Commentary

Video

Dr Westin on PFS Benefit With DUO-E Regimen Across Histologic and Molecular pMMR Endometrial Cancer Subgroups

Shannon Westin, MD, MPH, FACOG, discusses the efficacy of durvalumab plus chemotherapy and olaparib in pMMR recurrent endometrial cancer.

“The take-home message is that there’s not a population, at least at this point, that we can tease out and [deem] the population that needs olaparib right now. It seems that benefit with [the addition of olaparib maintenance to durvalumab and chemotherapy] was observed across all the subgroups. I do think there’s a population that benefits more…[but] it has yet to be determined."

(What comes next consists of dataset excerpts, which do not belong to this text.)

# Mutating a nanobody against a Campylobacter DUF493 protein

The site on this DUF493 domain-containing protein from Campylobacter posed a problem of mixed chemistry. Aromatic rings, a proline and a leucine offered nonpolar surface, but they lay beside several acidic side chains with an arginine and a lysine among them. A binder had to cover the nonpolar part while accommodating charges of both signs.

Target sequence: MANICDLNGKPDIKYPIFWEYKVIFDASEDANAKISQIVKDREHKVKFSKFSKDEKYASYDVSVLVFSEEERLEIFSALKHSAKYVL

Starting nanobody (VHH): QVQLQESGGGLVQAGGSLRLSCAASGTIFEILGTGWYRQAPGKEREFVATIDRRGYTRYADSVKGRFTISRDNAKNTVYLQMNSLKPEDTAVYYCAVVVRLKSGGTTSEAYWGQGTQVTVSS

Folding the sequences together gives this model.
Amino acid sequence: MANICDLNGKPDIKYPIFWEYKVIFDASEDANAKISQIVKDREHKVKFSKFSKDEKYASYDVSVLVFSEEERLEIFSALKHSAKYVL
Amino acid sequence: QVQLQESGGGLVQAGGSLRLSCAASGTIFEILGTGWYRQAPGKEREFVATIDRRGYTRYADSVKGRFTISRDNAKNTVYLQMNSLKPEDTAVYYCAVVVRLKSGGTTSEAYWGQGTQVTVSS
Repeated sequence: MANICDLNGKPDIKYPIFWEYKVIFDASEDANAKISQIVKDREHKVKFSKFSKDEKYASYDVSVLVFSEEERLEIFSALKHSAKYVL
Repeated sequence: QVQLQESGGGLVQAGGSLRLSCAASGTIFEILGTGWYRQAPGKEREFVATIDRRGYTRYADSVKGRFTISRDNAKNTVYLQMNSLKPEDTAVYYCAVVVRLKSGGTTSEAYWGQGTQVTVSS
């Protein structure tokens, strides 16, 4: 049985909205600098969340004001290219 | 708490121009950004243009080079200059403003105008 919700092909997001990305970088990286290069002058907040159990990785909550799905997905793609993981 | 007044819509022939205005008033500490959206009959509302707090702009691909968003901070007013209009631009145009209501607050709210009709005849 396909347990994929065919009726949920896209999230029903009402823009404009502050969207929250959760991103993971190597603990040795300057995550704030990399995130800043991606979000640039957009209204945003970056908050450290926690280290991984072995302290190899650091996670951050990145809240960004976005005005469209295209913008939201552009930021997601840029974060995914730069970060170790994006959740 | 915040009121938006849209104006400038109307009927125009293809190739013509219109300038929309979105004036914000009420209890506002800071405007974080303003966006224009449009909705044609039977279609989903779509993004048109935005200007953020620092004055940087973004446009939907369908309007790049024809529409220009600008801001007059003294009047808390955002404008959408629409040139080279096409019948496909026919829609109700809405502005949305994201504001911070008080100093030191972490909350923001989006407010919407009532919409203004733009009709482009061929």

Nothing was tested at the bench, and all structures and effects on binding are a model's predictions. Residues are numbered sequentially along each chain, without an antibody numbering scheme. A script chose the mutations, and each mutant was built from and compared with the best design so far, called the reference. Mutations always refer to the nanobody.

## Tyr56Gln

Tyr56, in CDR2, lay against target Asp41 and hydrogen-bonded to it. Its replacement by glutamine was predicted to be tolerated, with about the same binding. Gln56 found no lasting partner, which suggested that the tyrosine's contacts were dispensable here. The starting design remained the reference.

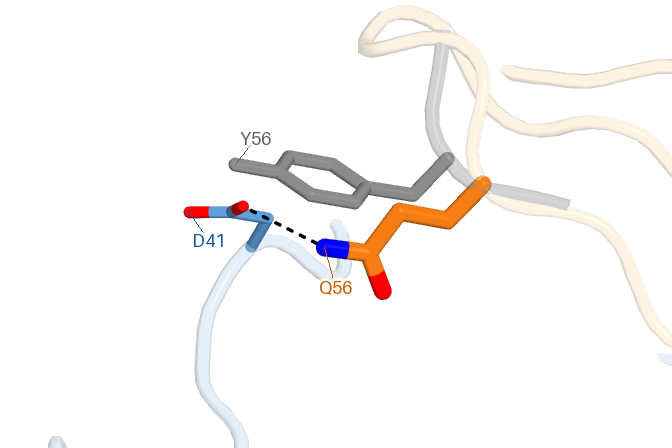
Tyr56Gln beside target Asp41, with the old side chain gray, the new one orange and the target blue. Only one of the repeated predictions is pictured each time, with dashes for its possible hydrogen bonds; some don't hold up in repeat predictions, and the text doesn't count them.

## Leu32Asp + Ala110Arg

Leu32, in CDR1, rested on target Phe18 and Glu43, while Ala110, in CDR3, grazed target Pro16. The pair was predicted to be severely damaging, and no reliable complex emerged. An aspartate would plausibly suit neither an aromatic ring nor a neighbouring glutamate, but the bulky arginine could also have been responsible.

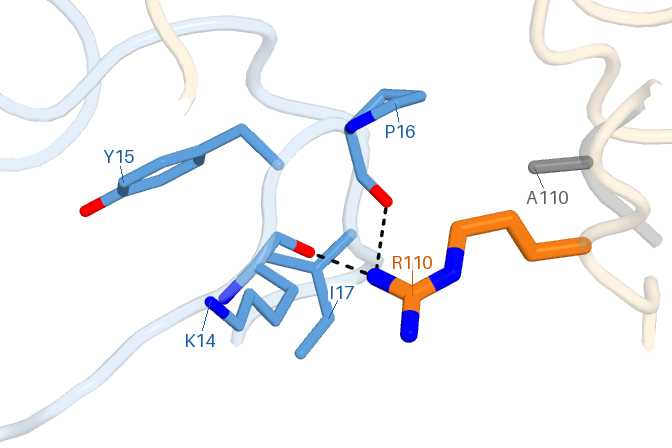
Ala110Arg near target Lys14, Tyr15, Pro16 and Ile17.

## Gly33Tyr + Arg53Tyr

Shannon Westin, MD, MPH, FACOG, the director of Early Drug Development and the Phase I Trials Department, and a professor in the Department of Gynecologic Oncology and Reproductive Medicine, Division of Surgery, at The University of Texas MD Anderson Cancer Center, discusses findings from a post hoc exploratory analysis of phase 3 DUO-E trial (NCT04269200) evaluating biomarker and histological heterogeneity, the presence of baseline ctDNA, and efficacy in patients with pMMR recurrent endometrial cancer receiving durvalumab (Imfinzi) with or without olaparib (Lynparza) plus chemotherapy.

Previously, the randomized, placebo-controlled, double-blind DUO-E study, which included patients with newly diagnosed stage III/IV or recurrent endometrial cancer and known mismatch repair status, met its dual primary end points of progression-free survival (PFS) within the intention-to-treat population with regard to chemotherapy plus durvalumab (n = 238) vs chemotherapy (n = 241) and chemotherapy plus durvalumab and olaparib (n = 239) vs chemotherapy. The respective hazard ratios in these two groups were 0.71 (95% CI, 0.57-0.89; P = .003) and 0.55 (95% CI, 0.43-0.69; P < .0001).

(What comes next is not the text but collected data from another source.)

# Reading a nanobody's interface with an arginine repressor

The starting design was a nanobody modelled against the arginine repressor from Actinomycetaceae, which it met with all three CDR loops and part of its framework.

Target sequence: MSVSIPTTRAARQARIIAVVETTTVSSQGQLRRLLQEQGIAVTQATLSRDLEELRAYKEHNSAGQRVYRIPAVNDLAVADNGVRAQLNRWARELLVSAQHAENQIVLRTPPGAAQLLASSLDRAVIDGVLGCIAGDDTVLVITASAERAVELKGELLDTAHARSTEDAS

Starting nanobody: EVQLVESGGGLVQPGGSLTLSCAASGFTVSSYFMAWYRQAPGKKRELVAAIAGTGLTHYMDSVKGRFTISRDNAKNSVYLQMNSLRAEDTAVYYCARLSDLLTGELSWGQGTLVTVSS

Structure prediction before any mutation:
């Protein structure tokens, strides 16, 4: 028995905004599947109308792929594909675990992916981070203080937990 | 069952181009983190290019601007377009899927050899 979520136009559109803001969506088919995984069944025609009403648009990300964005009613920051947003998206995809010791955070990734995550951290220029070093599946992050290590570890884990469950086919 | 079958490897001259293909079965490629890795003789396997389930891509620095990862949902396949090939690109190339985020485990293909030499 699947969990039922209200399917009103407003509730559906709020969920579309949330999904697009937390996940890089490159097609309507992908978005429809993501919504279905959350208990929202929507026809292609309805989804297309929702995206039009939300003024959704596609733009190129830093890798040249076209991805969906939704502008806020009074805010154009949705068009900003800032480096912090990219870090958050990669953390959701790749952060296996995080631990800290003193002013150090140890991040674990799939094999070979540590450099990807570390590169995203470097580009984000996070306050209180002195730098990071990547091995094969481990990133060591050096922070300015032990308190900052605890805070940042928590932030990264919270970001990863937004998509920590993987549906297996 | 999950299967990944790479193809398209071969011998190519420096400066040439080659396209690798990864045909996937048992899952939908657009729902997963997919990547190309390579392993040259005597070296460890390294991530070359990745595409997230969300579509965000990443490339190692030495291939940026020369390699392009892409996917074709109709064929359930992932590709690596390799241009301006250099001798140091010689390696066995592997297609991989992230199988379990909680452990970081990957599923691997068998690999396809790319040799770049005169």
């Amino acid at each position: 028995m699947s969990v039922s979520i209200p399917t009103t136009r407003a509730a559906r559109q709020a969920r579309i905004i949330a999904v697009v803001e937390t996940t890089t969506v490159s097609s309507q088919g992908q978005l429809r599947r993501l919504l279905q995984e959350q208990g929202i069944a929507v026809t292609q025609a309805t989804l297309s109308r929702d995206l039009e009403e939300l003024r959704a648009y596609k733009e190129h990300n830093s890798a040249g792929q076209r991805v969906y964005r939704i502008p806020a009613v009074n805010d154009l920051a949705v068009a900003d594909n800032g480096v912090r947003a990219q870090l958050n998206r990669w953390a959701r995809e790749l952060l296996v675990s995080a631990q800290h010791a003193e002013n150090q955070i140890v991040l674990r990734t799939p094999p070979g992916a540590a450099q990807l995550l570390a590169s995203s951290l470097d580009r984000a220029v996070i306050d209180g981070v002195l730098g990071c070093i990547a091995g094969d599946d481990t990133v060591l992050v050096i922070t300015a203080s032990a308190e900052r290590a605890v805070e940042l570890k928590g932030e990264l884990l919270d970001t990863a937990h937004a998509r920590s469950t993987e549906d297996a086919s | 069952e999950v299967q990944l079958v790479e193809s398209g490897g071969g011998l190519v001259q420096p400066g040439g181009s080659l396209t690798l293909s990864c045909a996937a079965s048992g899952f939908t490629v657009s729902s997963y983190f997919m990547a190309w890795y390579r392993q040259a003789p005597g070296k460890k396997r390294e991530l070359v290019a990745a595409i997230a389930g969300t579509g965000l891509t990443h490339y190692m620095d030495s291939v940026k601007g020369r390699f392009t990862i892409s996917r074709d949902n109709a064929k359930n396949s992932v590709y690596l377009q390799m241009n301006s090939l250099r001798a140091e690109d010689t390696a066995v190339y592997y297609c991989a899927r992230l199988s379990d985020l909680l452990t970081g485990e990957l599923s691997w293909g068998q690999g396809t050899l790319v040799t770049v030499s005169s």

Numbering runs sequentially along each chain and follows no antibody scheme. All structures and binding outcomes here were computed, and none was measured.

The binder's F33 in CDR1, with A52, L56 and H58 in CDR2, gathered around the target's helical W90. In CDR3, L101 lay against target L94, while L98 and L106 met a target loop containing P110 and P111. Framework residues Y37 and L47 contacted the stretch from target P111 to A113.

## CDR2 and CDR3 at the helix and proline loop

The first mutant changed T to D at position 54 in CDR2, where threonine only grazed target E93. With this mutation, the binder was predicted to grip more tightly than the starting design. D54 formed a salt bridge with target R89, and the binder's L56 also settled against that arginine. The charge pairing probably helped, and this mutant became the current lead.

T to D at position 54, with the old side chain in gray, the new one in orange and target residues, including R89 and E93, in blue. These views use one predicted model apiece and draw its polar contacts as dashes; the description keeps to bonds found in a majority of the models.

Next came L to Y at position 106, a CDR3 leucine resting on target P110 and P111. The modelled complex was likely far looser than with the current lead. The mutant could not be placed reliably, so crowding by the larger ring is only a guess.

At the 2025 SGO Annual Meeting on Women’s Cancers, Westin shared findings from post hoc exploratory analyses of relevant clinical markers. In the subpopulation of patients with mismatch repair–proficient disease (n = 575), 84% were positive for at least one biomarker. The most prevalent biomarkers were PD-L1 positivity (67%) and TP53 mutations (59%), Westin said. She added that this was the population that had the highest level of molecular aberrations and that PD-L1 positivity and TP53 mutation status were concordant in about 44% of patients.

Moreover, 21% of patients had homologous recombination repair mutations and 8% had BRCA mutations. Twenty-seven percent of patients had serous tumors. According to Westin, TP53 mutations and serous-type cancer are often linked together, but that is not always the case. Several other histologies can also harbor TP53 mutations, which underscores that molecular assessments are needed just as much as pathologic assessments, she added.

Data showed that in the population with one of these molecular aberrations positive, the addition of durvalumab to chemotherapy led to a consistent benefit over chemotherapy alone. An additive potential PFS benefit with olaparib plus durvalumab/chemotherapy was also reported, and these benefits were observed across subtypes. To date, it is difficult to determine which population definitely needs olaparib, but Westin does think there is a population that benefits more. She concluded by saying that further studies are needed to elucidate the remaining questions.